_What to produce:_
Please report every line of the listing below that has the word "DERLELLEEMISFFKEAMKNKKYTKQDDFLFNYYTIAFDIKKAYEKGDLKKVRKIIEKYPEAYLEEARKLFDEDFVKKFEKMYEKLMKLFF" in it.

_Data shown:_

╭──

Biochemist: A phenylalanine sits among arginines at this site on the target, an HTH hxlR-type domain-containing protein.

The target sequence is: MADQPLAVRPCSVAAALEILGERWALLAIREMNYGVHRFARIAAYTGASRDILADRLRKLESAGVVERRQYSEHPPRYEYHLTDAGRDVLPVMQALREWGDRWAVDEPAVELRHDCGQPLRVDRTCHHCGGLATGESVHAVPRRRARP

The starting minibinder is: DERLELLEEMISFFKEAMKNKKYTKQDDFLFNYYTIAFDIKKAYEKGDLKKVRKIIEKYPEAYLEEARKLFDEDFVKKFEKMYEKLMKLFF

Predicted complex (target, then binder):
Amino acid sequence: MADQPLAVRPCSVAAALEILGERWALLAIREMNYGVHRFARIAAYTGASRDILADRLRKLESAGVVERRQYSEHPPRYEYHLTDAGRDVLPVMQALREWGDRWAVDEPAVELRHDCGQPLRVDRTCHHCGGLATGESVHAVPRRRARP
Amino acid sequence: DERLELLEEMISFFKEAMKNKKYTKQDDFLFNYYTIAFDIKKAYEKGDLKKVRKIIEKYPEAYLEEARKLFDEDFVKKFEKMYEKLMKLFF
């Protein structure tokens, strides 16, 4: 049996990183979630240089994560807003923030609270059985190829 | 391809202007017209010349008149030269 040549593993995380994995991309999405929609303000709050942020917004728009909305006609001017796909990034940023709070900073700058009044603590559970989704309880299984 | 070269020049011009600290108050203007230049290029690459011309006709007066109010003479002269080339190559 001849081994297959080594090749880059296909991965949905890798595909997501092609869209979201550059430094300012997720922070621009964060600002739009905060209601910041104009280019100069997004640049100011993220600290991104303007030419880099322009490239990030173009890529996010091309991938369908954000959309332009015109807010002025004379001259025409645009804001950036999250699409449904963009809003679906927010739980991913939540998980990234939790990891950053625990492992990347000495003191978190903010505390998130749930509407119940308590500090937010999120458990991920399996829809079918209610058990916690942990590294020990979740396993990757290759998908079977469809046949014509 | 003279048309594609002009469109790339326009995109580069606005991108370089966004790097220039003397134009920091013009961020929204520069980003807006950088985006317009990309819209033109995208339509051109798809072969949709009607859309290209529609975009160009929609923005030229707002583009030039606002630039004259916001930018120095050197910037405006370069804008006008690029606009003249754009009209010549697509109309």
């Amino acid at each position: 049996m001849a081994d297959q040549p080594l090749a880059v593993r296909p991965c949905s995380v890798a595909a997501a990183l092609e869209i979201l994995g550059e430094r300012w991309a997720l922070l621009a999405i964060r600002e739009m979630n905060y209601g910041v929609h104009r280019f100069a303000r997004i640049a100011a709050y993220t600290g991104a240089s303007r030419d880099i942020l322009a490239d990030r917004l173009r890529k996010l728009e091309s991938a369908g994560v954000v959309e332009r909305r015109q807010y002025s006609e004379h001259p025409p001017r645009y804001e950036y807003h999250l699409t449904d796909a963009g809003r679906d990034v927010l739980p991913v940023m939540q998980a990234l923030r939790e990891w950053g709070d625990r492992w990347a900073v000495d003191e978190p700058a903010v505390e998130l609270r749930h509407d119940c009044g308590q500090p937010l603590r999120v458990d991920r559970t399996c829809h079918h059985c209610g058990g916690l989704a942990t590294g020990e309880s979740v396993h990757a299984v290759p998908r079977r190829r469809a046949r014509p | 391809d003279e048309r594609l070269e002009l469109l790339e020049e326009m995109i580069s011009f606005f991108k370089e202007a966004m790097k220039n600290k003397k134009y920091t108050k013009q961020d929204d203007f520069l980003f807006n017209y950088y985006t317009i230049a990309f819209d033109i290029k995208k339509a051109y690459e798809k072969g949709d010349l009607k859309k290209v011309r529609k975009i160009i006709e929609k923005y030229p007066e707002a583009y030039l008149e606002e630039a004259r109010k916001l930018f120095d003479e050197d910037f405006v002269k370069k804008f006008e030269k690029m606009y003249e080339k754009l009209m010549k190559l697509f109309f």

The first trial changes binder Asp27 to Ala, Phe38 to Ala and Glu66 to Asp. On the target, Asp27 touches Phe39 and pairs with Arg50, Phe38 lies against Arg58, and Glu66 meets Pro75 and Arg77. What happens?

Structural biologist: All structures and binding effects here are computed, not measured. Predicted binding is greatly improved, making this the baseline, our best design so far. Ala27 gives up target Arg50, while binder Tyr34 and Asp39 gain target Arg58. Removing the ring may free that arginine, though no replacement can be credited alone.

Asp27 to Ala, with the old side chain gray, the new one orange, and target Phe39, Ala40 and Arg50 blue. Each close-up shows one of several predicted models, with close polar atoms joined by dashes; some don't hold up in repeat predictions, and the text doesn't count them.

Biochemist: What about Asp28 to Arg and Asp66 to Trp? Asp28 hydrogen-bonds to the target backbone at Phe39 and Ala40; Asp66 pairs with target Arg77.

╰──

_Response for this exercise:_
The starting minibinder is: DERLELLEEMISFFKEAMKNKKYTKQDDFLFNYYTIAFDIKKAYEKGDLKKVRKIIEKYPEAYLEEARKLFDEDFVKKFEKMYEKLMKLFF
Amino acid sequence: DERLELLEEMISFFKEAMKNKKYTKQDDFLFNYYTIAFDIKKAYEKGDLKKVRKIIEKYPEAYLEEARKLFDEDFVKKFEKMYEKLMKLFF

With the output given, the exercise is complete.